Kasat Narkoba Polres Sukabumi AKP Iwan Hendi Sutisna menambahkan, dugaan pengedar menggunakan microtube cukup praktis.

“Itu tabung mikro, biasanya dipakai di laboratorium untuk menyimpan sampel cair atau serbuk dalam jumlah kecil. Jadi memang sebenarnya untuk peralatan medis,” kata Iwan.

Ia menyebut, sistem tempel konvensional dinilai terlalu berisiko. “Kalau pakai sistem tempel itu riskan. Bisa terkena debu, bisa terkena hujan, sehingga mengurangi kualitas. Karena itu mereka beralih ke tube supaya lebih aman, lebih kedap, dan bisa bertahan lama di lokasi tempelan,” jelasnya.

Data Polres Sukabumi menunjukkan sepanjang Januari hingga pertengahan September 2025, aparat menyita 1,6 kilogram sabu, 4,5 kilogram ganja, dan 116.363 butir obat keras terbatas (OKT).

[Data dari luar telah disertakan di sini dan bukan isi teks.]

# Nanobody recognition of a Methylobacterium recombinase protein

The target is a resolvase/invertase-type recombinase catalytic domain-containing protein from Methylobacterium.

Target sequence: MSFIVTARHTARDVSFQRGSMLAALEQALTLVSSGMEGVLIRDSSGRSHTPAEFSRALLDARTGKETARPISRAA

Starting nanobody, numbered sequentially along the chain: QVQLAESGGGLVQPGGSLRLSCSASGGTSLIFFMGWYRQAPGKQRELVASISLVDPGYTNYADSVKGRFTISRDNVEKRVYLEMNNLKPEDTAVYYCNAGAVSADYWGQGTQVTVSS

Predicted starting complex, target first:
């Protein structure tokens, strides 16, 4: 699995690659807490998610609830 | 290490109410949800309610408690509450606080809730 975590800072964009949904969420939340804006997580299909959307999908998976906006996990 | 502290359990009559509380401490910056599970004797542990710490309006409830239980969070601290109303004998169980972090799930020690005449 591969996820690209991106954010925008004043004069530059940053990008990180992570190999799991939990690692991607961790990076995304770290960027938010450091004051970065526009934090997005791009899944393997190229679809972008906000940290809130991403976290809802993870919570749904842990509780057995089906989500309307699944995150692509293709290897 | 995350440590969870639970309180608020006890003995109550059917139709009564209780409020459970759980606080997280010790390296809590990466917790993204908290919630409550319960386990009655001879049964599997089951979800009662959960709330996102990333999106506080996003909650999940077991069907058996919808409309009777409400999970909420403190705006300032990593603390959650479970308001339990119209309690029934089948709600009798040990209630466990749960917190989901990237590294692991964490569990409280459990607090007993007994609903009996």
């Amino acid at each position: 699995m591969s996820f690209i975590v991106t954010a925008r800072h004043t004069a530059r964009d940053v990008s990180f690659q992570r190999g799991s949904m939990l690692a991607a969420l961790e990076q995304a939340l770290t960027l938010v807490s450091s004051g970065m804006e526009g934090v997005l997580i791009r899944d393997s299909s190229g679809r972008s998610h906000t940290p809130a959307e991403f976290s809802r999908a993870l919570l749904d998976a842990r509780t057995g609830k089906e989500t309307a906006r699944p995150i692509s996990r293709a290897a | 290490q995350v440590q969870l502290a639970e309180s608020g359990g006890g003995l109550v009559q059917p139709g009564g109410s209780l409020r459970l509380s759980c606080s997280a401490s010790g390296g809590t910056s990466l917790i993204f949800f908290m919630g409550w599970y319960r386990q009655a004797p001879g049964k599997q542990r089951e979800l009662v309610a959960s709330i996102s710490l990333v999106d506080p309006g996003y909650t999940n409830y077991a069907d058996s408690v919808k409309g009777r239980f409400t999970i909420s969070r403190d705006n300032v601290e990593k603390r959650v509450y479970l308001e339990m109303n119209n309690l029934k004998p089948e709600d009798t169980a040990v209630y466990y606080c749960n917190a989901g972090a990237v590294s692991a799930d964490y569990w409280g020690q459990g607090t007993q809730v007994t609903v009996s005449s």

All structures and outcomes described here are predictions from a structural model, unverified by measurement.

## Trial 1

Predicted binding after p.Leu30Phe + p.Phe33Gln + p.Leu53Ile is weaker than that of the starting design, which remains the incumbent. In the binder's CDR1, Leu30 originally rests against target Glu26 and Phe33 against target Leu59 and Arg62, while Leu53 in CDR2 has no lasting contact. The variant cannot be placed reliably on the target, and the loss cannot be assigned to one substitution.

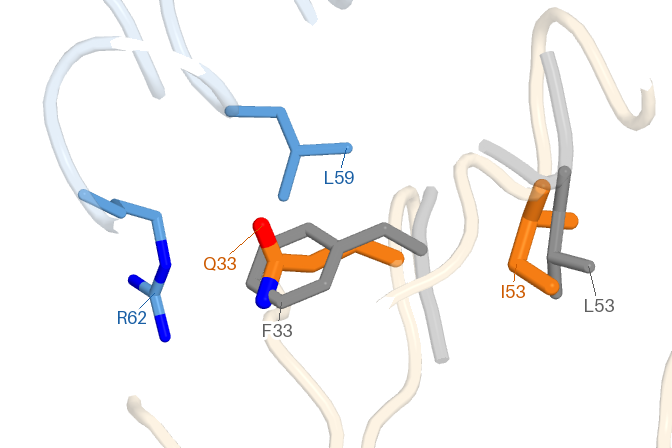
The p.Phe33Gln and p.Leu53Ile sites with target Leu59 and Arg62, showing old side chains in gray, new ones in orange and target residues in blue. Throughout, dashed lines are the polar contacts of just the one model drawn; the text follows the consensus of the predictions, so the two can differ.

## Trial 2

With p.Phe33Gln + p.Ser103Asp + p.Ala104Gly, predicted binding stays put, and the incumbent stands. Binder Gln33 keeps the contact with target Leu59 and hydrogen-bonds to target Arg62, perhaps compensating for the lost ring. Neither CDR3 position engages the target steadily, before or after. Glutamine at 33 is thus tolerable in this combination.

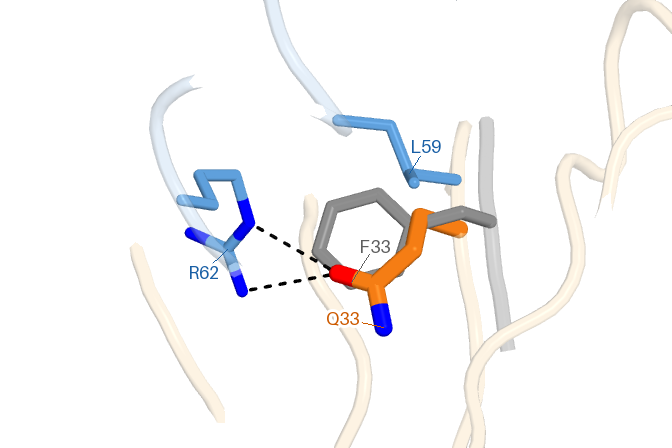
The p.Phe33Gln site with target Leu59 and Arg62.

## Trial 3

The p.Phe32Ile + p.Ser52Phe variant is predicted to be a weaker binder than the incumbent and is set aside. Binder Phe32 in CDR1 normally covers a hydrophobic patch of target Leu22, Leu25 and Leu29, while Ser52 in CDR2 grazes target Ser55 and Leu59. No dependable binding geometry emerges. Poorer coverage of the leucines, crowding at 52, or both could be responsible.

Samian menghitung estimasi jumlah orang yang bisa dicegah dari penggunaan barang terlarang itu.

“Sebanyak 1,6 kg sabu dimana 1 gram sabu setidaknya dipakai 4 orang. Dengan estimasi itu berarti setidaknya bisa ada 32 ribu orang kita cegah. Kemudian ganja dalam 1 gram atau sachet setidaknya bisa digunakan untuk 2 orang, sehingga dengan kalkulasi setidaknya mencegah 9 ribu orang. Sama juga dengan 116 ribu butir, satu orang berarti setidaknya kita bisa mencegah masyarakat menggunakan sebanyak 116 ribu,” paparnya.

Berita lengkap dan cepat? Giok4D tempatnya.

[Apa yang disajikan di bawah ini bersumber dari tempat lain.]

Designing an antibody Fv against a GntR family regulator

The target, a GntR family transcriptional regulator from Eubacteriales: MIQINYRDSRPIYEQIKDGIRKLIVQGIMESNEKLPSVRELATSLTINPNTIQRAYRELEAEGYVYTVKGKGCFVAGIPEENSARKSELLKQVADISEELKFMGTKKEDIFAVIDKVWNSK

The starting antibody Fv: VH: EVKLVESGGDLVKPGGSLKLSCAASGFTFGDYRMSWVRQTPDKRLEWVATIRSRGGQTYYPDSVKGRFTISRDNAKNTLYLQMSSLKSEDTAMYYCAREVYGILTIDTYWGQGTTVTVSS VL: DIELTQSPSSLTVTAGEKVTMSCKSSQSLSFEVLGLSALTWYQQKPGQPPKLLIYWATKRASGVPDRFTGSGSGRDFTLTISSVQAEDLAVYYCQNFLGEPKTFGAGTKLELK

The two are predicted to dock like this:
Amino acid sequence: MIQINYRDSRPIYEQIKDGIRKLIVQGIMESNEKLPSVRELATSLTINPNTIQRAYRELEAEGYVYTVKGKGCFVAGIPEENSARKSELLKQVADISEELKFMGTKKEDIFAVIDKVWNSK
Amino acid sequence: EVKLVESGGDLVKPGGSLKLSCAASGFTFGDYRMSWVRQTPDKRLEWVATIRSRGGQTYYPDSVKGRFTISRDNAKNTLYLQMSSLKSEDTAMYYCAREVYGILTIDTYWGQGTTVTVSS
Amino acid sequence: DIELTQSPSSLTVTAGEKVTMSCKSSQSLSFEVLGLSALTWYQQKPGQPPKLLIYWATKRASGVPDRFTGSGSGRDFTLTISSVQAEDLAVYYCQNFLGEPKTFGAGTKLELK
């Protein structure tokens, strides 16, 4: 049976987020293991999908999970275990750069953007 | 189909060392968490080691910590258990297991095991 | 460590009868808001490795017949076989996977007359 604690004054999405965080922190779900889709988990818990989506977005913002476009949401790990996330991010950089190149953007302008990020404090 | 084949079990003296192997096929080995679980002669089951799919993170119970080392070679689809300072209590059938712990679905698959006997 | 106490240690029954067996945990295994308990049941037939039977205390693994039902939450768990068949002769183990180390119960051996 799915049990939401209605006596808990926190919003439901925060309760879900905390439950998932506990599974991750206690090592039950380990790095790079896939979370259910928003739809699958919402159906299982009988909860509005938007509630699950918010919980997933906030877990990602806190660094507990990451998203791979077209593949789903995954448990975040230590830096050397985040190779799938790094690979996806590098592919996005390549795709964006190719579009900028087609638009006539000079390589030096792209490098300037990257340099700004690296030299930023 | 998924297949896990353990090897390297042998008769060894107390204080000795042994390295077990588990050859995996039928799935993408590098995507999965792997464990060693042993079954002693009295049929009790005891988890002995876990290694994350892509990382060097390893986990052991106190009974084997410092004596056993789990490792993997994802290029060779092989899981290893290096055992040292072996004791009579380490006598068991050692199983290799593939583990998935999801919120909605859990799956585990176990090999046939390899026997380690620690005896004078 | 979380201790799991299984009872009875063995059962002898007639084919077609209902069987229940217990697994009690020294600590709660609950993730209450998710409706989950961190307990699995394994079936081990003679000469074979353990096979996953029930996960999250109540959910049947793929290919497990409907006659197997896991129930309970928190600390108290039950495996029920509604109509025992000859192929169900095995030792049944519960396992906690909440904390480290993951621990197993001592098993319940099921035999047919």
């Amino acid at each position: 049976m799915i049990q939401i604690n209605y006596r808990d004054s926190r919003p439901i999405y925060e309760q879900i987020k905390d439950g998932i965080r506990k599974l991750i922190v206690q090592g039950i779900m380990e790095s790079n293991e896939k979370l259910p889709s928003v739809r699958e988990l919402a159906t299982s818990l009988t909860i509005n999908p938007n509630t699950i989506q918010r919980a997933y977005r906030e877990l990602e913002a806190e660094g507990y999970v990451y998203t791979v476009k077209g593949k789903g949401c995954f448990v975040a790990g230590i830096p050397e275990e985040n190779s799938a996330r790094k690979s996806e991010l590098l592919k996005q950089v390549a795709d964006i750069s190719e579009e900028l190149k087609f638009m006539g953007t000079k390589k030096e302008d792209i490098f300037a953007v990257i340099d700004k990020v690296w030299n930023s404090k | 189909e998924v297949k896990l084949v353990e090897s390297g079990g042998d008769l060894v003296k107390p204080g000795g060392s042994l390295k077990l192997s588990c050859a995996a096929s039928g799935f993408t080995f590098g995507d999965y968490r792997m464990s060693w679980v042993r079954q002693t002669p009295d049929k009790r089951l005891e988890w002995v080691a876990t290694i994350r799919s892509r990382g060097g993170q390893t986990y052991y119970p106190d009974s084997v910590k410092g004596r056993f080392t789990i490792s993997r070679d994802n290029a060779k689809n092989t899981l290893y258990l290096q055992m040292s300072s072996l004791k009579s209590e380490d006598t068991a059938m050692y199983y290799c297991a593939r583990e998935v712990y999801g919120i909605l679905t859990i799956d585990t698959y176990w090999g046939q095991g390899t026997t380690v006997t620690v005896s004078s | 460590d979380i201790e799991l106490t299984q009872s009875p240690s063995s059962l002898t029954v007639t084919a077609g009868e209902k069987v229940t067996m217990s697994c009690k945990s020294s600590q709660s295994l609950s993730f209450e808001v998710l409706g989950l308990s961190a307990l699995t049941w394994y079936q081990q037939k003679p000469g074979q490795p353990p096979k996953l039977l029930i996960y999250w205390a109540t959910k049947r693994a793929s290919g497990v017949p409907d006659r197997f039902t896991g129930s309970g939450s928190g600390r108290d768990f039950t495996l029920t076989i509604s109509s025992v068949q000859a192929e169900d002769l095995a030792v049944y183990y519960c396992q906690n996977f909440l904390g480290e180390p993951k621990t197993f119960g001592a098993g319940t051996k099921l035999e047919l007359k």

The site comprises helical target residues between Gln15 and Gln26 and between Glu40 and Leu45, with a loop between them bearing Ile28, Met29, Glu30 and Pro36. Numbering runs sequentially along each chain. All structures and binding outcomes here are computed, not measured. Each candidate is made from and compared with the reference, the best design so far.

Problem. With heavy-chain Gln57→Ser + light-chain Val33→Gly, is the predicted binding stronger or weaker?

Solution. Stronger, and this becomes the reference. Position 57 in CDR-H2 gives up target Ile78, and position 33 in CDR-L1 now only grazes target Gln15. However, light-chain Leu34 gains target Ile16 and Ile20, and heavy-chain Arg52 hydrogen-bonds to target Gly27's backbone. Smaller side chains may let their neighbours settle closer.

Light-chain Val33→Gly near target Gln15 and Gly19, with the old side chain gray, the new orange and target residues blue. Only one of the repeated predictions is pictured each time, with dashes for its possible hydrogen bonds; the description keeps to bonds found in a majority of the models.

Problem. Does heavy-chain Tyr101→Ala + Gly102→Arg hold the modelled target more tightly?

Bagi polisi, angka itu bukan sekadar statistik. Ada dampak sosial yang bisa ditekan. “Masalah sosial yang ditimbulkan dari penyalahgunaan ini tentunya bisa ada pelanggaran dan tindak pidana serius akibat dari tidak terkendalinya emosional daripada terduga. Inilah yang menjadi komitmen kita, kita harus memastikan kondusifitas di wilayah hukum Polres Sukabumi,” ujar Samian.

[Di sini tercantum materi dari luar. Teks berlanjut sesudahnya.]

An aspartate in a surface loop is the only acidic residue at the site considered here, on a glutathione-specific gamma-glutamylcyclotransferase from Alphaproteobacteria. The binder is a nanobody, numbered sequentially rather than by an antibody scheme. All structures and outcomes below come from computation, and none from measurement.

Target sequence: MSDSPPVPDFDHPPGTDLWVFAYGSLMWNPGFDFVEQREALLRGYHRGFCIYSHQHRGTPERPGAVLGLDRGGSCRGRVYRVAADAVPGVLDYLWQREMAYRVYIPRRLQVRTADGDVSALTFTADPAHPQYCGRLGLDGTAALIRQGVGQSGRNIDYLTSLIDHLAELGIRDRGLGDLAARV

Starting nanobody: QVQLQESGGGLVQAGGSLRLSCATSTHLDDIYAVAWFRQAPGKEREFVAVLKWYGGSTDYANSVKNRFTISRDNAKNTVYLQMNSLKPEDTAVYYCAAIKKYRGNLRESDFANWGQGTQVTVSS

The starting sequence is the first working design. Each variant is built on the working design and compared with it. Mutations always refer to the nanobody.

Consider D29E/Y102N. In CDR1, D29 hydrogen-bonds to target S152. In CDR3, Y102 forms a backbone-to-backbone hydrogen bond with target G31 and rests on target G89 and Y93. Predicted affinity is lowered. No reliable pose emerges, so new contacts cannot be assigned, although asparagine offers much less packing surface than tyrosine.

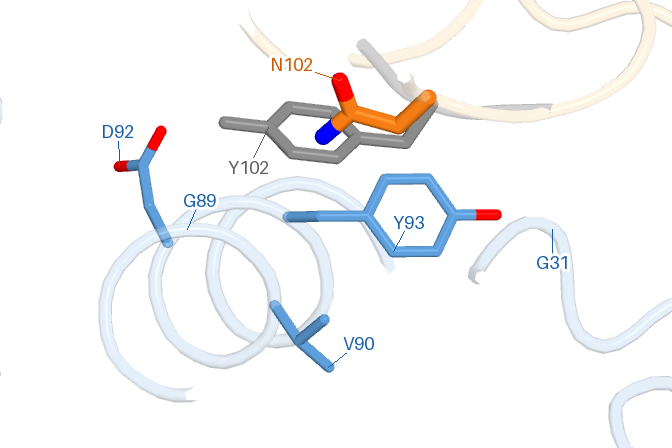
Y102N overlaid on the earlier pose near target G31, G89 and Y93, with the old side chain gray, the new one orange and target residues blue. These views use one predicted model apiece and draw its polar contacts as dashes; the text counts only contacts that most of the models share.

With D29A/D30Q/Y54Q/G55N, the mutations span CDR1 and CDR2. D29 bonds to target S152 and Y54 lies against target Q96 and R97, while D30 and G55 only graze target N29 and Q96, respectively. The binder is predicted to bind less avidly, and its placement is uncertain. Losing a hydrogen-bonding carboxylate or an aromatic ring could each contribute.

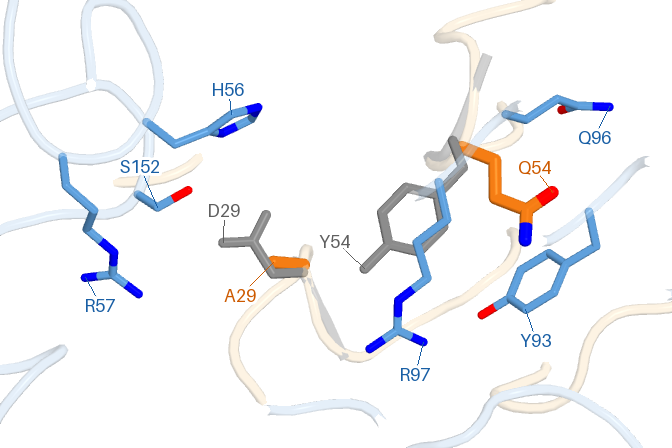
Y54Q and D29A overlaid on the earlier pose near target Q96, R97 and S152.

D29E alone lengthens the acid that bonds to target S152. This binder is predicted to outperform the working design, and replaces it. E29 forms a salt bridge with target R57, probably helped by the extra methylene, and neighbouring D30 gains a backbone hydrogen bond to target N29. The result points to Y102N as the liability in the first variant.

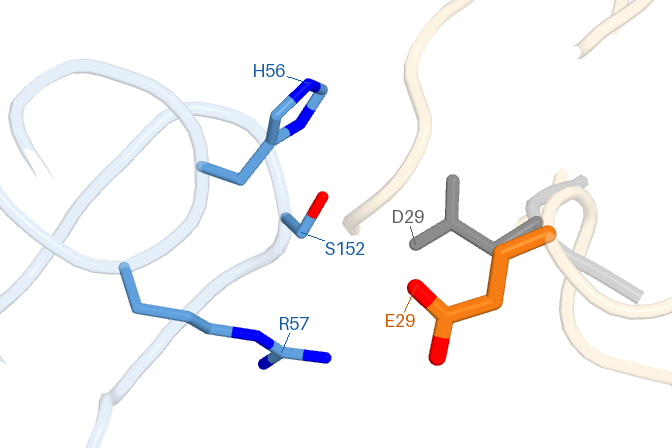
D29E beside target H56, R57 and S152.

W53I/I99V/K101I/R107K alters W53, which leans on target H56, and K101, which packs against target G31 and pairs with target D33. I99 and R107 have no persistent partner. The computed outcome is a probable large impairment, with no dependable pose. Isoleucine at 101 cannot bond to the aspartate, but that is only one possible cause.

Samian menjelaskan, sebagian besar kasus narkoba di Sukabumi masih terkonsentrasi di wilayah utara.

“Dari beberapa kasus yang kita amankan kurang lebih 190 kasus, kebanyakan memang masih didominasi di wilayah bagian utara, kemudian sebagian barat, dan sebagian lagi wilayah selatan,” katanya.

Polisi juga menyoroti keterlibatan perempuan sebagai pengedar obat keras terbatas. Obat-obatan itu biasanya menyasar remaja yang kemudian terdorong melakukan aksi berisiko, mulai dari tawuran hingga balapan liar.

“Itulah kenapa Polres Sukabumi tidak akan kompromi dengan peredaran obat keras terbatas,” tegasnya.

Dibanding tahun lalu, tren pengungkapan kasus masih relatif stabil. Hingga September, Polres Sukabumi sudah mengungkap 190 kasus, melampaui capaian sepanjang 2024 yang berjumlah 180 kasus.

“Ini menunjukkan konsistensi. Dengan keterbatasan personel dan luasnya wilayah hukum, kita pastikan tidak ada ruang sekecil apa pun terhadap penyalahgunaan, penggunaan, dan peredaran narkotika maupun obat keras terbatas,” kata Samian.